Despite a population in excess of 1.2 billion, India’s Internet penetration rate remains below 10 percent. That makes mobile — both smartphones and feature phones — the most accessible Internet platform for hundreds of millions in the country, and the growth suggests that more Indians are getting online thanks to increased ownership of Web-enabled devices.

So while China’s mobile Web rise is a reflection of its booming demand for smartphones, India’s is wholly representative of how mobile can connect those without access to online services.

This potential for connectivity through mobile is mirrored in countless other emerging markets, which are likely to follow India’s lead and see mobile beat out the fixed Web, albeit over longer periods of time. Given India’s size however, mobile is unlikely to have quite such a potentially enormous impact in other markets, as few have more than 1 billion offline.

There’s still much work to do in the country, where even basic devices like Nokia’s Asha series — made for markets like India — are either too expensive or remain unknown to those that could benefit from them. As the price of smartphones and other Internet-ready devices lowers, so mobile will bring more opportunities for those experiencing the benefits of cyber space for the first time.

Equally, 4G is beginning to roll out and that has vast potential to do good too. Bharti launched its service, initially for dongles, in April and CEO Sanjay Kapoor stated his belief that the service could bring about “fundamental changes in society at large.”
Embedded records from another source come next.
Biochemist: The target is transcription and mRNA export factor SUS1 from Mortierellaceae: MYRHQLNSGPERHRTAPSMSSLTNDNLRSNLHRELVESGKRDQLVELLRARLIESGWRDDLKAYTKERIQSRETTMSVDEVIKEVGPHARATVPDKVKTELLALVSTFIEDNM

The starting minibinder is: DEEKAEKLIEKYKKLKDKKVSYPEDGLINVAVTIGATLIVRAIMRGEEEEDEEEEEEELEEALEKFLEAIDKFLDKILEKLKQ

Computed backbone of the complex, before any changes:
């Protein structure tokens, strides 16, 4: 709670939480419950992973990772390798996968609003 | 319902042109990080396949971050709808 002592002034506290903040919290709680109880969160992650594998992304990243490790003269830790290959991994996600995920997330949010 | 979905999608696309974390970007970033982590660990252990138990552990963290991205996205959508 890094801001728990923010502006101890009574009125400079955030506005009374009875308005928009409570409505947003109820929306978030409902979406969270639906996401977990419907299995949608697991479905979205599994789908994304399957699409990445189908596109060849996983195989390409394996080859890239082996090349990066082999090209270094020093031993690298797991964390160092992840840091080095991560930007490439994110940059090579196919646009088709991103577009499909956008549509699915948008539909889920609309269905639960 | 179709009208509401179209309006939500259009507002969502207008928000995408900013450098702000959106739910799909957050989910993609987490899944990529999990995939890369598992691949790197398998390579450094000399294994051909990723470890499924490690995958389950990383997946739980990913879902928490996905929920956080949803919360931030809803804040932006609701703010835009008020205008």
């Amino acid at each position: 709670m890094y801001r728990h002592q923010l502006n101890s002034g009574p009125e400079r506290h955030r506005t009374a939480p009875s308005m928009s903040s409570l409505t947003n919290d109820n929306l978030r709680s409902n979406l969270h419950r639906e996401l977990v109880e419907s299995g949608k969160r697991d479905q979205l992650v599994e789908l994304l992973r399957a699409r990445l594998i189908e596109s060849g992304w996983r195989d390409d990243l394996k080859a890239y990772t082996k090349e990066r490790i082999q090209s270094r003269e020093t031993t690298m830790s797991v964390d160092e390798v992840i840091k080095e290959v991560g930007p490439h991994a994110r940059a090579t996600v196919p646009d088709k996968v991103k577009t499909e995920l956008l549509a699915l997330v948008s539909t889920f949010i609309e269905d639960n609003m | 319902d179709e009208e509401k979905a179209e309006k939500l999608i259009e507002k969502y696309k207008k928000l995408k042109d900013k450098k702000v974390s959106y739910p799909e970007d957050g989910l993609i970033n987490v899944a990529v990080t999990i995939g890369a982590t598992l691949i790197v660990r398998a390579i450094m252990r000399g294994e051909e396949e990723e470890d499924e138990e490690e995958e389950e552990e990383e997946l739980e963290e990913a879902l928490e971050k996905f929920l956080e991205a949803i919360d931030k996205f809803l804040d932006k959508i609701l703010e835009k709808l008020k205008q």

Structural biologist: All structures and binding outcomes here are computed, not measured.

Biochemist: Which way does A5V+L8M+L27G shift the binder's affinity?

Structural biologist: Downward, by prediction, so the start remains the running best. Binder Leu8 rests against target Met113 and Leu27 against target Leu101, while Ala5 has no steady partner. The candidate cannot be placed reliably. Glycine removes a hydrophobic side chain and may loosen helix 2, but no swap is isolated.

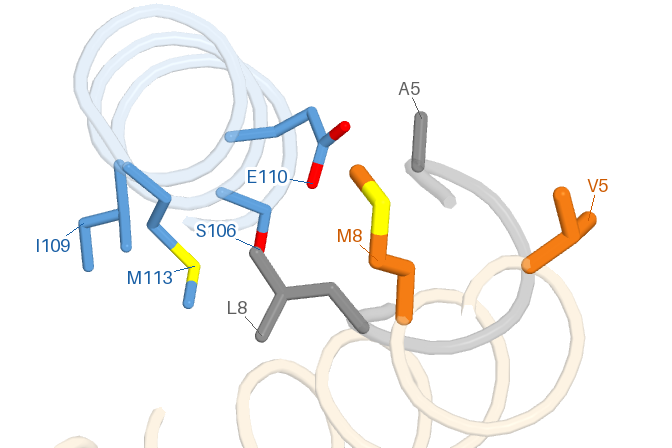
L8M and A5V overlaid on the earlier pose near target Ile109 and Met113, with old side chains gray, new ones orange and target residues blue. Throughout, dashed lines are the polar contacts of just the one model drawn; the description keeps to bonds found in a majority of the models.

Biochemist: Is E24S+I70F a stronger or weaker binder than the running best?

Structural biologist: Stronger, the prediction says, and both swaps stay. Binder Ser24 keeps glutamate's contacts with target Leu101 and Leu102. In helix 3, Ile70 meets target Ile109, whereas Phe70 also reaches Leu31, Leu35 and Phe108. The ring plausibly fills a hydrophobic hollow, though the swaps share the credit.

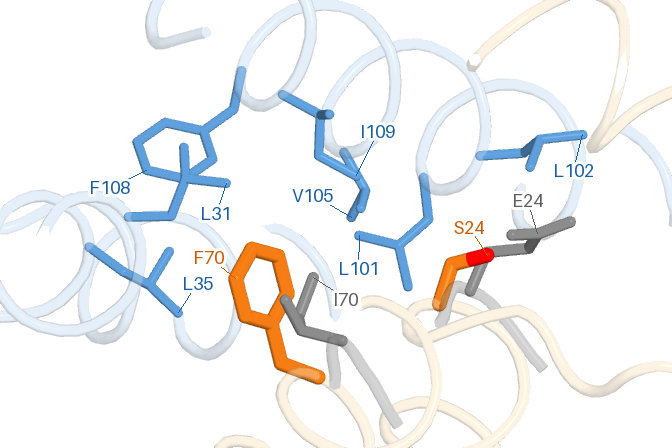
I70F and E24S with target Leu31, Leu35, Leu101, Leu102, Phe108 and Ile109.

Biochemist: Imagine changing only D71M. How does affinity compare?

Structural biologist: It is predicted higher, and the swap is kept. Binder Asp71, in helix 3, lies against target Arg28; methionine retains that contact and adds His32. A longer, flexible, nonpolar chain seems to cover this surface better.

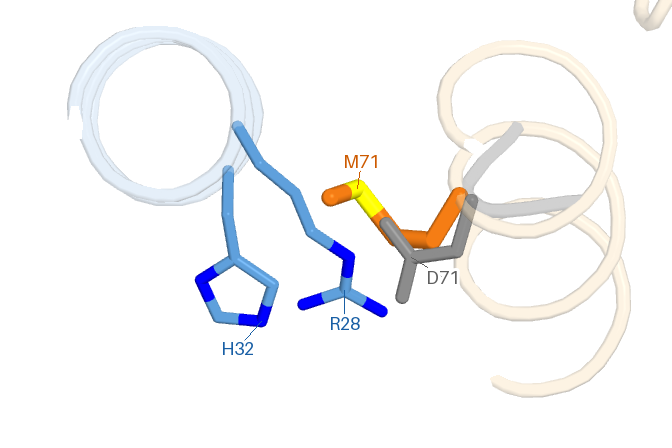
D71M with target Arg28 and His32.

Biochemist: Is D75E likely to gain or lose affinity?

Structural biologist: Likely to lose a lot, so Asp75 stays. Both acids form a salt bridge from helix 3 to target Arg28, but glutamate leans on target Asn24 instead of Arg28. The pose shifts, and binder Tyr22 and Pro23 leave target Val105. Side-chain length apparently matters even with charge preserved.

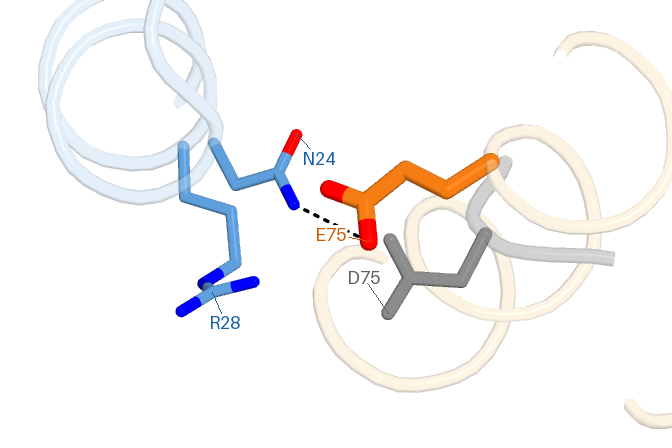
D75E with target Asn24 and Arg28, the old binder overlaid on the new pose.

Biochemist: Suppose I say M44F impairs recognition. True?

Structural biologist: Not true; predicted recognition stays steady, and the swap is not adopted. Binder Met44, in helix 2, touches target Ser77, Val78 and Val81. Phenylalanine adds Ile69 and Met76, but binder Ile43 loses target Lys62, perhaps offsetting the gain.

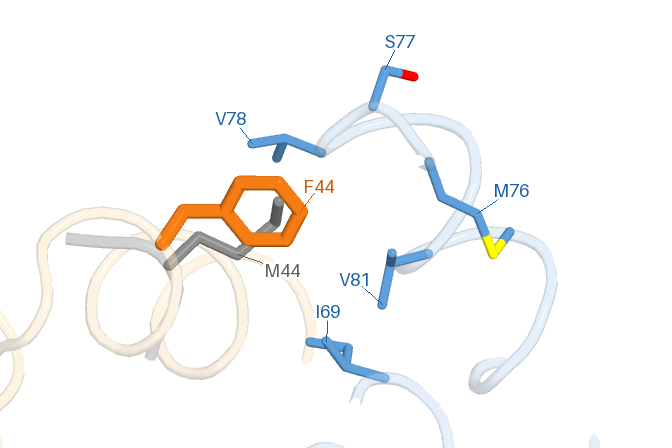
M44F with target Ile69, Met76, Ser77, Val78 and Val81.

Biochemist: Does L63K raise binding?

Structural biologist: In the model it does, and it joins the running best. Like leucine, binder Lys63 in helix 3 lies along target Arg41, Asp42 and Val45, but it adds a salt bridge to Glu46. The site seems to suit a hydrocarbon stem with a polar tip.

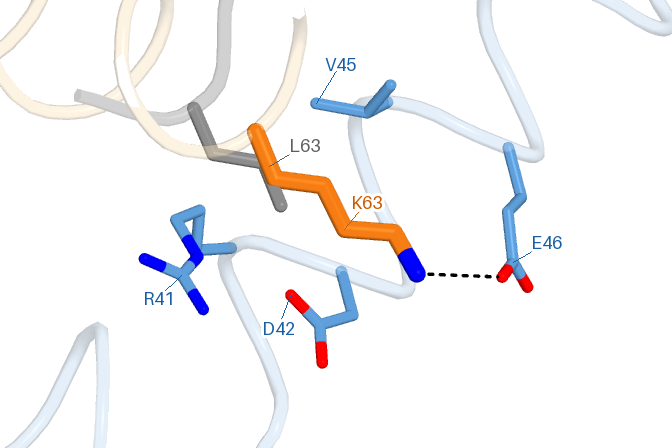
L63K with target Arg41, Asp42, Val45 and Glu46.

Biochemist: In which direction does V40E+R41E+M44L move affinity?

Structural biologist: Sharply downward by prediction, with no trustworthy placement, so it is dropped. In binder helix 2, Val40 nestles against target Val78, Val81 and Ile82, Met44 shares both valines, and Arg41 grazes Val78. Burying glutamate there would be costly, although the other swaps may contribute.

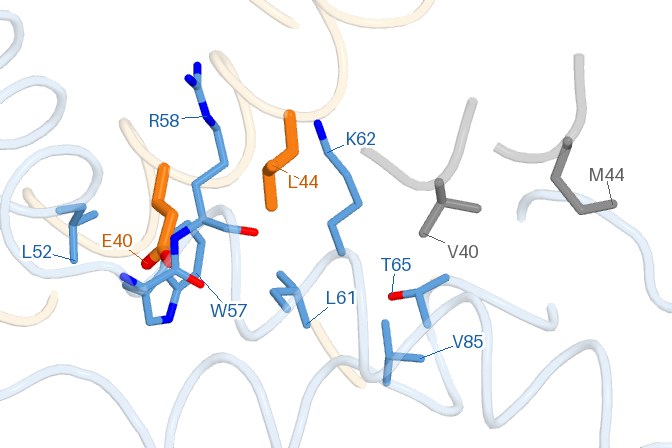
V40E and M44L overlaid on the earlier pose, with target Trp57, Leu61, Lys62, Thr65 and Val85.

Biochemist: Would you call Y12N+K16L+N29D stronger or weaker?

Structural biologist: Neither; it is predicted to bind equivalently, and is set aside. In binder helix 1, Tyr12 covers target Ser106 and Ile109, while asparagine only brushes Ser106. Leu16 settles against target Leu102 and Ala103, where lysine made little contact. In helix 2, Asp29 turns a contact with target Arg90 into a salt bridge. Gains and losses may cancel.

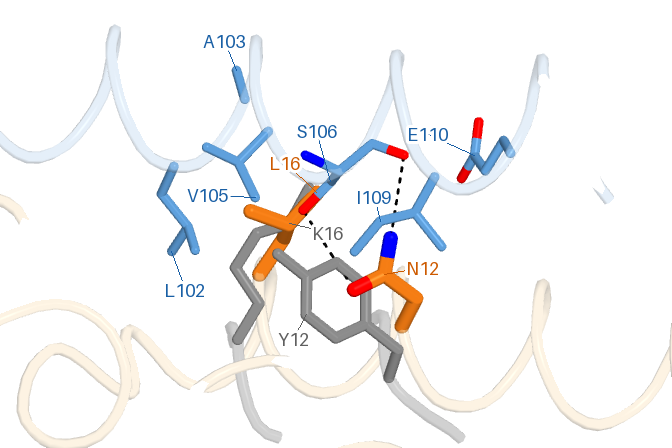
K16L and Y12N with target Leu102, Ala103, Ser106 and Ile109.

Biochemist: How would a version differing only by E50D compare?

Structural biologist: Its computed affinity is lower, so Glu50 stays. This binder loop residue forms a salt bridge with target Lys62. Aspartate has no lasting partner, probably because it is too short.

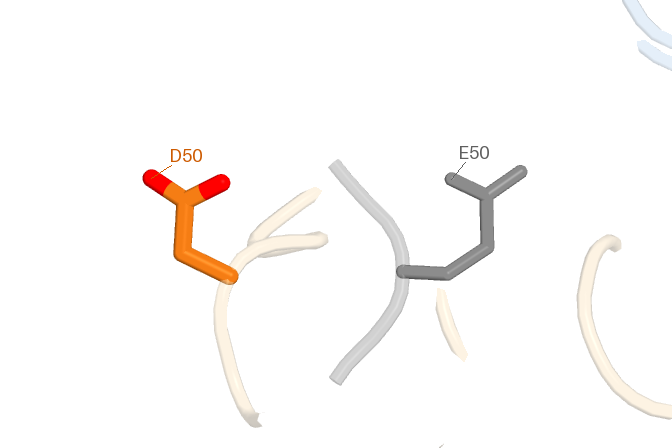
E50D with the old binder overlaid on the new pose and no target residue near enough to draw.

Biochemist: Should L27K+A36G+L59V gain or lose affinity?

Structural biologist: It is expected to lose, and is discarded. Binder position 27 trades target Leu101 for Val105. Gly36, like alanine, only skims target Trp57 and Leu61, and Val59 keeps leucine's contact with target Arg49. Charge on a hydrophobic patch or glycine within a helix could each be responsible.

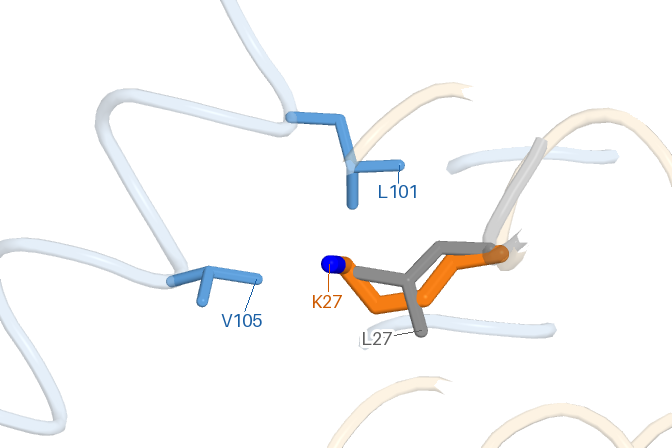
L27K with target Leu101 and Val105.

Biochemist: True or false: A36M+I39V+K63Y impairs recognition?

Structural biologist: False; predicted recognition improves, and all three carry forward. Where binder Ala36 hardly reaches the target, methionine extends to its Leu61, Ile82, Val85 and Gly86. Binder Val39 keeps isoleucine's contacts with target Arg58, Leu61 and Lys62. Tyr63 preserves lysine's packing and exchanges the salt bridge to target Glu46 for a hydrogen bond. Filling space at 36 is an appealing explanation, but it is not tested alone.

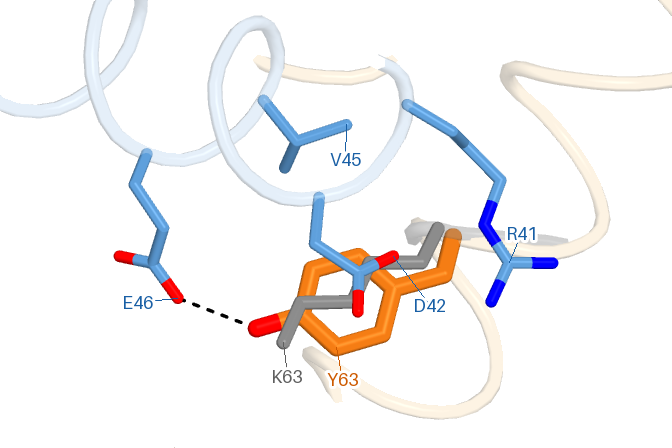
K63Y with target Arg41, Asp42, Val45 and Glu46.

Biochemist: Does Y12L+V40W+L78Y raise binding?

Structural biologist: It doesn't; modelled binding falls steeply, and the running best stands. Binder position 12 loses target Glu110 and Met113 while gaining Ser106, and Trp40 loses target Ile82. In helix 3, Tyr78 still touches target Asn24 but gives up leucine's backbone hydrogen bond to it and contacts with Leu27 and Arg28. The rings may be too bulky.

Trends in larger cities largely mimic other urban areas, with higher smartphone ownership and fixed-line Internet access. Instead it is rural areas that could benefit the most from mobile Internet since they are typically less affluent and poor infrastructure restricts a range of services, even those as basic as electricity or water, let alone Internet.

Measuring the Web and mobile remains an imprecise science and StatCounter, though widely used as benchmark for measuring metrics like browser share, is not 100 percent accurate, like any service, but its findings are usually indicative of clear trends.

StatCounter’s figures are based on data from over 15 billion page views (and notably, not unique visitors which is what rivals like Net Applications measure) which are taken from more than 3 million sites that run the company’s statistics package.